TASK TO CARRY OUT
Transcribe exactly each line of the entries, from the opening line to the line with "Predicted starting complex, target", with both of those lines included.
--- ENTRIES SHOWN Enclosed Below ---
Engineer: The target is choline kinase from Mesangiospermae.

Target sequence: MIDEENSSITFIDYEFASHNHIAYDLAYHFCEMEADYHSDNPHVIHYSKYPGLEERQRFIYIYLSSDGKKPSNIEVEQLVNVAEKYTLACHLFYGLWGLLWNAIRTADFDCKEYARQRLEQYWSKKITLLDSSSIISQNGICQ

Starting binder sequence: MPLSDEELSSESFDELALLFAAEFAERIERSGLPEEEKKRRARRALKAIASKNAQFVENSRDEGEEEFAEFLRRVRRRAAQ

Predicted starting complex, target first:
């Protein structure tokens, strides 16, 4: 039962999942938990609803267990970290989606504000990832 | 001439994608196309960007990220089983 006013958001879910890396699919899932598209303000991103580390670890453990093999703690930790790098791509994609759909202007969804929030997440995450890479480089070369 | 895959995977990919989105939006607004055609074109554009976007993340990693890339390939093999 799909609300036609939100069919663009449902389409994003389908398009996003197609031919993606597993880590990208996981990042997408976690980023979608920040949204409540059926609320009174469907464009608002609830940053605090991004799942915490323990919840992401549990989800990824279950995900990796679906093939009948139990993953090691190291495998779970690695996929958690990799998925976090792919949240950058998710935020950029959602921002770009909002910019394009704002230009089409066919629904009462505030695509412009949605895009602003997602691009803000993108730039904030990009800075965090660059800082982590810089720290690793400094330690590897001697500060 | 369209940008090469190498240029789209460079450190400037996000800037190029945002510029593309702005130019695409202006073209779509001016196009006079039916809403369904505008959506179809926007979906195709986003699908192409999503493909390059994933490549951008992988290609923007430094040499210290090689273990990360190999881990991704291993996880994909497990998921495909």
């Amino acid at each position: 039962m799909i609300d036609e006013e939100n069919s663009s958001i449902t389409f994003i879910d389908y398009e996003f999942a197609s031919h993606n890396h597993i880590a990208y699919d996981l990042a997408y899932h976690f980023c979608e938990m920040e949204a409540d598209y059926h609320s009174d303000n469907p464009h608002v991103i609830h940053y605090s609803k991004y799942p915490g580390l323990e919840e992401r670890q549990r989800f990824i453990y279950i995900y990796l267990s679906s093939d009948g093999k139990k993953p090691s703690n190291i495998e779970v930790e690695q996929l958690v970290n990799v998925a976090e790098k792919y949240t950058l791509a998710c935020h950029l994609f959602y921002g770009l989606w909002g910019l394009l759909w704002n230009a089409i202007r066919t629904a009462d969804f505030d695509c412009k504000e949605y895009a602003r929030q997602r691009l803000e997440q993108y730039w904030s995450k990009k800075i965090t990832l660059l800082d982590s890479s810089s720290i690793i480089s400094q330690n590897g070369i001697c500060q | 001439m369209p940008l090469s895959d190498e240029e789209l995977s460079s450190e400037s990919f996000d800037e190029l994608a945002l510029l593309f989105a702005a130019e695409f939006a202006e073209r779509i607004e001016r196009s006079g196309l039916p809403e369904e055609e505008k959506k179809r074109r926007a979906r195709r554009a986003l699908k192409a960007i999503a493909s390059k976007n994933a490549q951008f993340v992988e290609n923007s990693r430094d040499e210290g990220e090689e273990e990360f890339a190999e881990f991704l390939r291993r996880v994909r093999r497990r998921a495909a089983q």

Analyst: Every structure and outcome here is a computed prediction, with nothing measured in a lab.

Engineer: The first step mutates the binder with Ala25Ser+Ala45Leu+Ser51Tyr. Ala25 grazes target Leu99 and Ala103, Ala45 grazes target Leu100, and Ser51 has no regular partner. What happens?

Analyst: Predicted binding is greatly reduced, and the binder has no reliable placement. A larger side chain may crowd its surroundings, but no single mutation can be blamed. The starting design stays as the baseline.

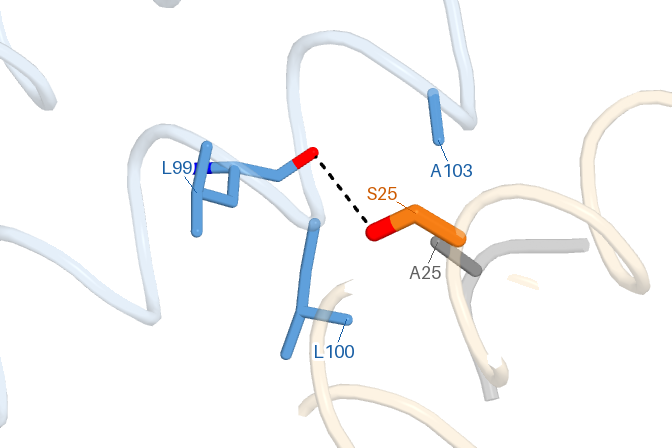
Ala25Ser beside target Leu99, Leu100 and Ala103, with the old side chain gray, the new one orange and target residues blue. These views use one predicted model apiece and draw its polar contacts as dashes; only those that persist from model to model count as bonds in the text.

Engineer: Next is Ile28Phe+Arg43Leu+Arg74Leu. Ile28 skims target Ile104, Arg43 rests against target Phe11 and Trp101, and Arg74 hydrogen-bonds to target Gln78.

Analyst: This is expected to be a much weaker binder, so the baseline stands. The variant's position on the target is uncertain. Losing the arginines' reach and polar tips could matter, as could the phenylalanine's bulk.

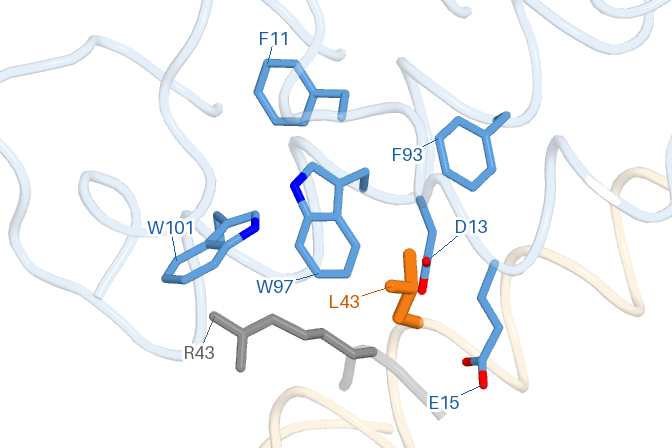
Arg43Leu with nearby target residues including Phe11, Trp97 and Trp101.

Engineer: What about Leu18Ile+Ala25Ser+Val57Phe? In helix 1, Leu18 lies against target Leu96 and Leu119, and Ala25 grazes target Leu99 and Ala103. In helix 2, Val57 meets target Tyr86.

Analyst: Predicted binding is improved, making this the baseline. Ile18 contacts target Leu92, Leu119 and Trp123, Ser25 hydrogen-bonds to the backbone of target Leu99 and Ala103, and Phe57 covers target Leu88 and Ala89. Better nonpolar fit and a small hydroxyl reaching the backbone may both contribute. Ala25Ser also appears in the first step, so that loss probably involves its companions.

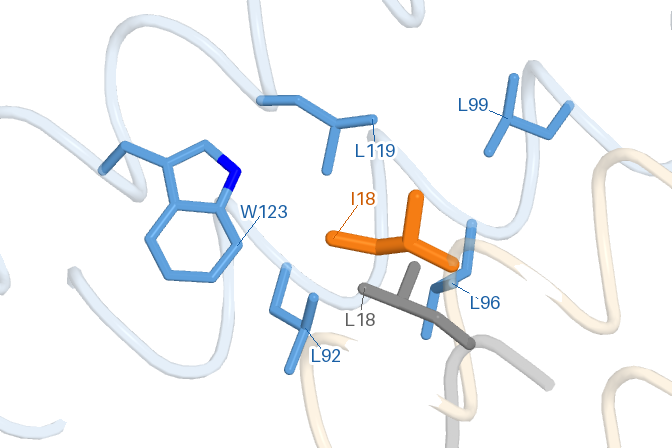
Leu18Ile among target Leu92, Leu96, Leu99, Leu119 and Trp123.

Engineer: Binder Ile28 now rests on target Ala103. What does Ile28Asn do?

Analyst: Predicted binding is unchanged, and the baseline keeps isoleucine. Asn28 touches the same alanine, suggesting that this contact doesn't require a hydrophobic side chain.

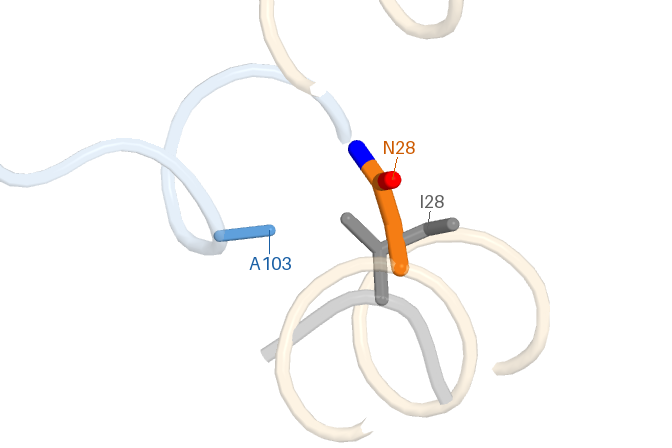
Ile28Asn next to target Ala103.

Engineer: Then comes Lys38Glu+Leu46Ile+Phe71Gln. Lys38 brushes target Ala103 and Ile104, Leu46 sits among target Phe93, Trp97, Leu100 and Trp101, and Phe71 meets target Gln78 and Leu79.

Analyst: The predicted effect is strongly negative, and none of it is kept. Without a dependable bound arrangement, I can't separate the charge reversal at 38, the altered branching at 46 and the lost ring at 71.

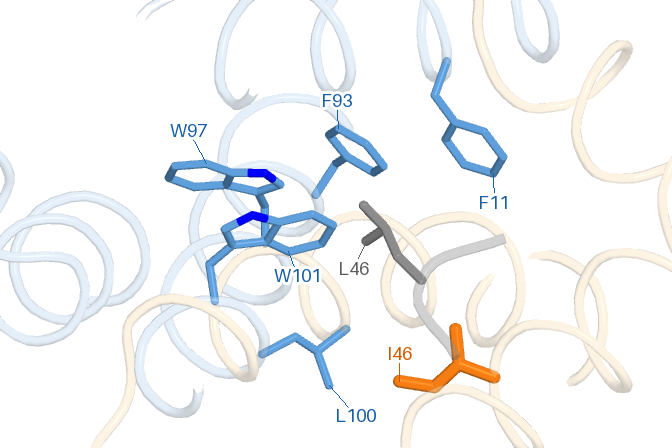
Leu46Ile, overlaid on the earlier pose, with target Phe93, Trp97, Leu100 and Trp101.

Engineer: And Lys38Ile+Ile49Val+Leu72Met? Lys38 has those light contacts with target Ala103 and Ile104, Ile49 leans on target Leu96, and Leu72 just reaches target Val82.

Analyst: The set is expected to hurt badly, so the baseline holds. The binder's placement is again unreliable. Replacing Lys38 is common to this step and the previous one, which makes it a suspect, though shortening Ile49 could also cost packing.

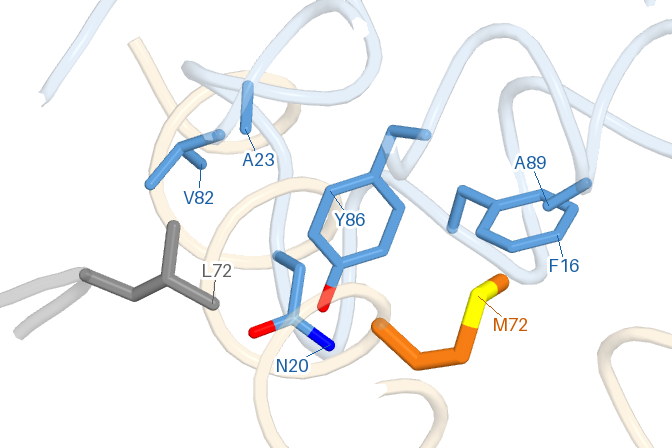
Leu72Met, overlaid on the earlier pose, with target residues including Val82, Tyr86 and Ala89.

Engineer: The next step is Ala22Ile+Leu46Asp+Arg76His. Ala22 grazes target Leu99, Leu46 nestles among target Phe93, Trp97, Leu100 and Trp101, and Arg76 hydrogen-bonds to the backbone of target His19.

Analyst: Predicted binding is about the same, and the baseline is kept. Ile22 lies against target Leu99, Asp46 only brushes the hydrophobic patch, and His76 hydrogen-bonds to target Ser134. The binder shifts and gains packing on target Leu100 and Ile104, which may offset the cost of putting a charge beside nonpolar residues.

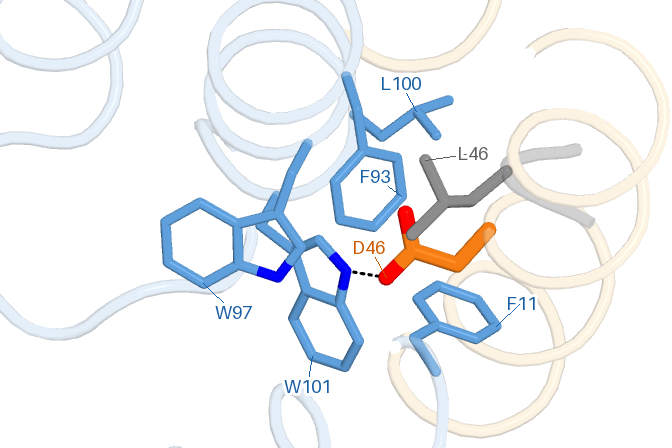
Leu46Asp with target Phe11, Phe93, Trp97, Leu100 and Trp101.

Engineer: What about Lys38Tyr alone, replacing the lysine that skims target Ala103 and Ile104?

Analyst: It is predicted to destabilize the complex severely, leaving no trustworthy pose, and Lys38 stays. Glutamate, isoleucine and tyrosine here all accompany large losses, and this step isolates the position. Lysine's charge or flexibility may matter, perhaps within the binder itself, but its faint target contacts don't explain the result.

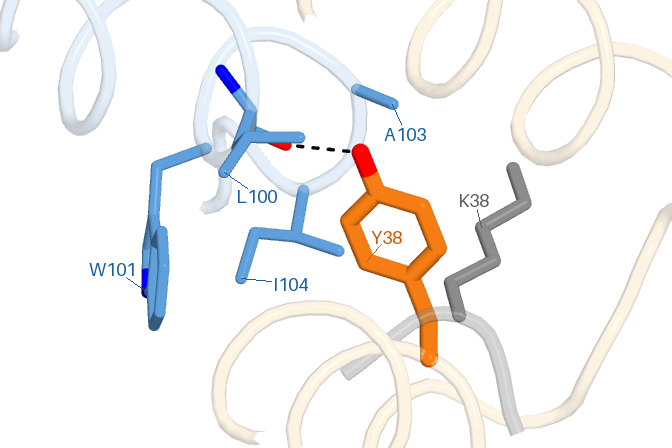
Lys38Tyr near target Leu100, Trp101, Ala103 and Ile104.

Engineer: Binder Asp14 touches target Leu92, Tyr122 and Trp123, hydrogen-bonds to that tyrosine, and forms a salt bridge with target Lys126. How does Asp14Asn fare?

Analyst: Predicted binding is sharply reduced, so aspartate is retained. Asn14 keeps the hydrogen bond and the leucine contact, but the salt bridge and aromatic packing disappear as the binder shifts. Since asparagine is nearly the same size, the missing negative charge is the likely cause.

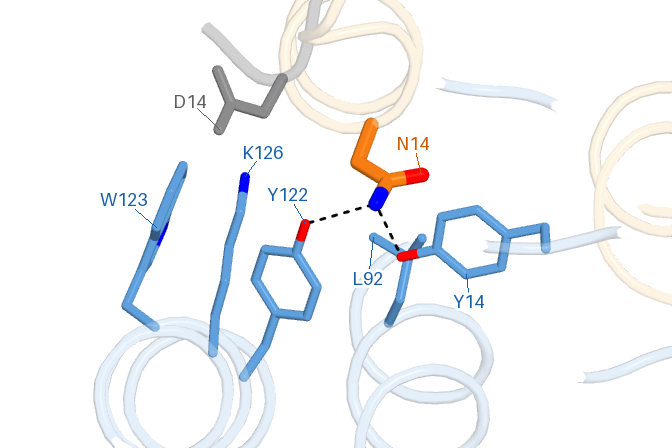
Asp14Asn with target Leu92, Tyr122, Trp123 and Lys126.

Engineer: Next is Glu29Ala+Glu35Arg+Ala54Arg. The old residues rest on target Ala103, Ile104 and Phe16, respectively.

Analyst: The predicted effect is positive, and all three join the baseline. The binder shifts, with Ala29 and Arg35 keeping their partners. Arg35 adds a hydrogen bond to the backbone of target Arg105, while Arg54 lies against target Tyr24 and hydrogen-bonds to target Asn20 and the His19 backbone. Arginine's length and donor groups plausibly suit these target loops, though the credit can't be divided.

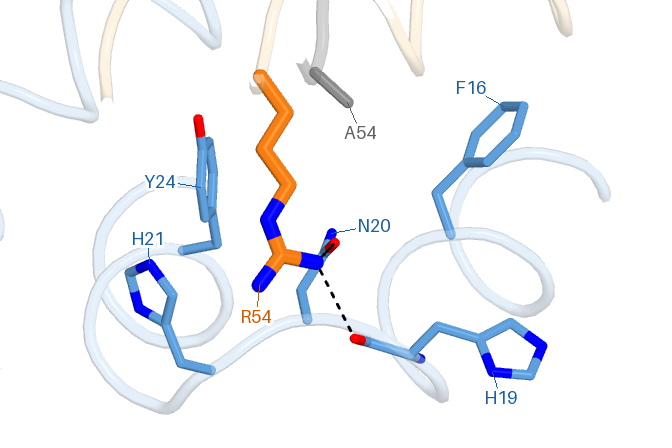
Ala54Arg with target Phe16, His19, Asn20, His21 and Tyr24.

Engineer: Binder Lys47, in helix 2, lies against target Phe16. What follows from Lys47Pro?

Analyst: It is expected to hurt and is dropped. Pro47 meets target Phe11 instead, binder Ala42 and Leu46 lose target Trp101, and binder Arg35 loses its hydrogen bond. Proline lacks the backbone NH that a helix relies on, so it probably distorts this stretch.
--- End of Enclosed ENTRIES SHOWN ---
EXERCISE RESPONSE
Engineer: The target is choline kinase from Mesangiospermae.

Target sequence: MIDEENSSITFIDYEFASHNHIAYDLAYHFCEMEADYHSDNPHVIHYSKYPGLEERQRFIYIYLSSDGKKPSNIEVEQLVNVAEKYTLACHLFYGLWGLLWNAIRTADFDCKEYARQRLEQYWSKKITLLDSSSIISQNGICQ

Starting binder sequence: MPLSDEELSSESFDELALLFAAEFAERIERSGLPEEEKKRRARRALKAIASKNAQFVENSRDEGEEEFAEFLRRVRRRAAQ

Predicted starting complex, target first:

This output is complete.